To ensure the individual’s informed consent is legally effective, Congress defined the practical application of “the adequate standards for informed consent” as detailed in the Belmont Report.

(1) 45 CFR 46.116(a) (1) “Before involving a human subject in research covered by this policy, an investigator shall obtain the legally effective informed consent of the subject’s legally authorized representative.”

(2) 45 CFR 46.116(a) (2) “An investigator shall seek informed consent only under circumstances that provide the prospective subject or the legally authorized representative sufficient opportunity to discuss and consider whether or not to participate and that minimize the possibility of coercion or undue influence.” (3)45 CFR 46.116(a)

(3) “The information that is given to the subject or the legally authorized representative shall be in language understandable to the subject or the legally authorized representative.”

(4) “The prospective subject or the legally authorized representative must be provided with the information that a reasonable person would want to have in order to make an informed decision about whether to participate, and an opportunity to discuss that information.”

(5)45 CFR 46.116(a) “No informed consent may include any exculpatory language through which the subject or the legally authorized representative is made to waive or appear to waive any of the subject’s legal rights, or releases or appears to release the investigator, the sponsor, the institution, or its agents from liability for negligence.”

(6) “A description of any reasonably foreseeable risks or discomforts to the subject.”

(7) “A description of any benefits to the subject or to others that may reasonably be expected from the research.”

(8) “A disclosure of appropriate alternative procedures or courses of treatment, if any, that might be advantageous to the subject.”

(9) “A statement that participation is voluntary, refusal to participate will involve no penalty or loss of benefits to which the subject is otherwise entitled, and the subject may discontinue participation at any time without penalty or loss of benefits to which the subject is otherwise entitled.” Combining the principles of the Belmont Report and the legal requirements of 45 CFR 46, informed consent is only legally effective if the offer to participate contains no coercion, undue influence, sanctions, or unjustifiable pressures.

The option to accept or refuse EUA products is a RIGHT bestowed upon the American people which no authority has the legal power to interfere.
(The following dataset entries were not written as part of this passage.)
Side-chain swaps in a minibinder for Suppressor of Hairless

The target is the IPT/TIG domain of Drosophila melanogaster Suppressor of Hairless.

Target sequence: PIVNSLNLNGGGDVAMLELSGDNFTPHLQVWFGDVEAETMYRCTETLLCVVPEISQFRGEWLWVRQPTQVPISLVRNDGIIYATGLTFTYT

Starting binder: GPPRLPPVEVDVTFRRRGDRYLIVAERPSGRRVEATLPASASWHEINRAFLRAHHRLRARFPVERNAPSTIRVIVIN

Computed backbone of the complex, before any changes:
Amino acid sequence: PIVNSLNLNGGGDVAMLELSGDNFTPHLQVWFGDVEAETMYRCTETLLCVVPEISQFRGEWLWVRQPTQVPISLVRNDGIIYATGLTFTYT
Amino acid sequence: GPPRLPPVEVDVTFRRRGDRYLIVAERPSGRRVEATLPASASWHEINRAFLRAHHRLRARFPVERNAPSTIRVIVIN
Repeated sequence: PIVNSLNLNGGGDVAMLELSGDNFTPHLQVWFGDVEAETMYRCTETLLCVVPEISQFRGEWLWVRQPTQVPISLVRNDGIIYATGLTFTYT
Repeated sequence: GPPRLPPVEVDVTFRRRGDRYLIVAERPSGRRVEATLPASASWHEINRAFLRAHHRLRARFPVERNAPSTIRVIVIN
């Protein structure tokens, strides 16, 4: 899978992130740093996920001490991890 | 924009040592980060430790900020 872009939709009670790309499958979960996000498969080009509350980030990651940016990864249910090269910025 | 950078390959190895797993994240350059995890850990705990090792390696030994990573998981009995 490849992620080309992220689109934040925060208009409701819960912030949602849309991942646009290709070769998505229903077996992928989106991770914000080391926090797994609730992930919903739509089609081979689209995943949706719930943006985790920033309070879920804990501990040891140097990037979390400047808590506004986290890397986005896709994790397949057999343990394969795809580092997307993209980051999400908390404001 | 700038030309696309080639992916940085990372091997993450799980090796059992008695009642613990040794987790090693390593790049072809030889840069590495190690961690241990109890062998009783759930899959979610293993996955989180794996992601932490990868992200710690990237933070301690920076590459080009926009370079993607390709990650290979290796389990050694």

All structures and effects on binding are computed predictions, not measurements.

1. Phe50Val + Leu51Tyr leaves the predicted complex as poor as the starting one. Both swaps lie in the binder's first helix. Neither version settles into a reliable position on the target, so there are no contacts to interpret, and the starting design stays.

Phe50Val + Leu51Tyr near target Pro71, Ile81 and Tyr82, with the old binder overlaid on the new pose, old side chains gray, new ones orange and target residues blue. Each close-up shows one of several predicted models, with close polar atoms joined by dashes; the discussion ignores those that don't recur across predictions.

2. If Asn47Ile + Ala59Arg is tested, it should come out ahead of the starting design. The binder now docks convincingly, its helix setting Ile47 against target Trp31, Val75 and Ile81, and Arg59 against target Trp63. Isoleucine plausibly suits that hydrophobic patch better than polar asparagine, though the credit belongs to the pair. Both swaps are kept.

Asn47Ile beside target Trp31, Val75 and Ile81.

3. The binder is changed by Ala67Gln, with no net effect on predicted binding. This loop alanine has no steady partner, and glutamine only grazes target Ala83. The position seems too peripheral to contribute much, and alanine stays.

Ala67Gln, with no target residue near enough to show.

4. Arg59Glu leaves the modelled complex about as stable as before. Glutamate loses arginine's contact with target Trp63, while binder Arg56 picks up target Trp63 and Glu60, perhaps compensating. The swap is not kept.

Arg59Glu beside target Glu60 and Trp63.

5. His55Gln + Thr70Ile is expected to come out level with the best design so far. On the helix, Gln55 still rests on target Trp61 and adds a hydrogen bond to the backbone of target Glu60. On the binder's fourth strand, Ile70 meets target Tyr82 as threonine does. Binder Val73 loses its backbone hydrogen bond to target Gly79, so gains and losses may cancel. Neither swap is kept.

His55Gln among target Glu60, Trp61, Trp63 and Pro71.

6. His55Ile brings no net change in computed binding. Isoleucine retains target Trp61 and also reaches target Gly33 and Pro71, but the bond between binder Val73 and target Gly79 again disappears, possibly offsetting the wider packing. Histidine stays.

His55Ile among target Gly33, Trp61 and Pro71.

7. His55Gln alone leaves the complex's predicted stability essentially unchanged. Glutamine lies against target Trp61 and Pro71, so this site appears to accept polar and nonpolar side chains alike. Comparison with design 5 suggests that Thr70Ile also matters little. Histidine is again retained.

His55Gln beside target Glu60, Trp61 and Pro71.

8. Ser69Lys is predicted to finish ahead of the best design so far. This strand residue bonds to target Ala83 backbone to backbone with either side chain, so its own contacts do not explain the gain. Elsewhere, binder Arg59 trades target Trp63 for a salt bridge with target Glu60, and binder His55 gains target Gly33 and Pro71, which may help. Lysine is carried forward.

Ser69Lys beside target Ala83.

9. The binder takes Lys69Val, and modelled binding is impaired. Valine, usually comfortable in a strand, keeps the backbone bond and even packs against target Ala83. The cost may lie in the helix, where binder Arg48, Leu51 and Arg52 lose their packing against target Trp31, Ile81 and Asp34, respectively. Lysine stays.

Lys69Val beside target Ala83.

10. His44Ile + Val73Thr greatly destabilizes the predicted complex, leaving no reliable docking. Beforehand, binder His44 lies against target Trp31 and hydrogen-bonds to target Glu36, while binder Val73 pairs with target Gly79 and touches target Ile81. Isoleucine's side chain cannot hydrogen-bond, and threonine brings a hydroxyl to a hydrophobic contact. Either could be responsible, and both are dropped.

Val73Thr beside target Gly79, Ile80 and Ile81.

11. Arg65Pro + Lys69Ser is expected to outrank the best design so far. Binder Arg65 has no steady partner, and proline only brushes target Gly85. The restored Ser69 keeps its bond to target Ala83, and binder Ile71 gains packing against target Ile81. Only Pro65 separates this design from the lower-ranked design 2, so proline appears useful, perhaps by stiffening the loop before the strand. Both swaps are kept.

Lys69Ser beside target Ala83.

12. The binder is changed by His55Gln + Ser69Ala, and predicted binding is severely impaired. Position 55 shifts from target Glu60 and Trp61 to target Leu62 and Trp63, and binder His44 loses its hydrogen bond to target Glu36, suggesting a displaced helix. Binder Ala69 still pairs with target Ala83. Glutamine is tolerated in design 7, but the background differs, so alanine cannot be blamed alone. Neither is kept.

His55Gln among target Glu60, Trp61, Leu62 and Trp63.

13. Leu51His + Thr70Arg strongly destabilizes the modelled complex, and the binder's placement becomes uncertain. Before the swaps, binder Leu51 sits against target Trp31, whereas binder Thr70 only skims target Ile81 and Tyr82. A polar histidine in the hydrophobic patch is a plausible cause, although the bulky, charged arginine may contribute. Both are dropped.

Both options have been granted equal protection and must be protected with equal force. The right to refuse is sacred. Never forget that!



3 Responses

  1. Excellent summary. Parents should know there are still no FDA approved or licensed COVID vaccines available to current date. Those formulations were never manufactured. You have the legal right to refuse without exclusion from school or employment.

  2. The Colorado Court of Appeals does not recognize’s people’s right to refuse. I was fired from my job due to the experimental jab and was denied unemployment benefits. I appealed and won however my former employer challenged the ruling and I ultimately lost in the Court of Appeals. The State of Colorado has no interest in protecting the rights and liberties of it’s citizens.

  3. Well lookiee at all the lawyer speak. Ya it always ends up with dead people, lots of government daring the individual to do something.
    Well I wish I had known this beforehand. Got 3 jabs !!!
    Employment mandated. Now I am glad I’m old semi retired.
    If I was young I’d be protesting and organizing. Well at least I’m armed.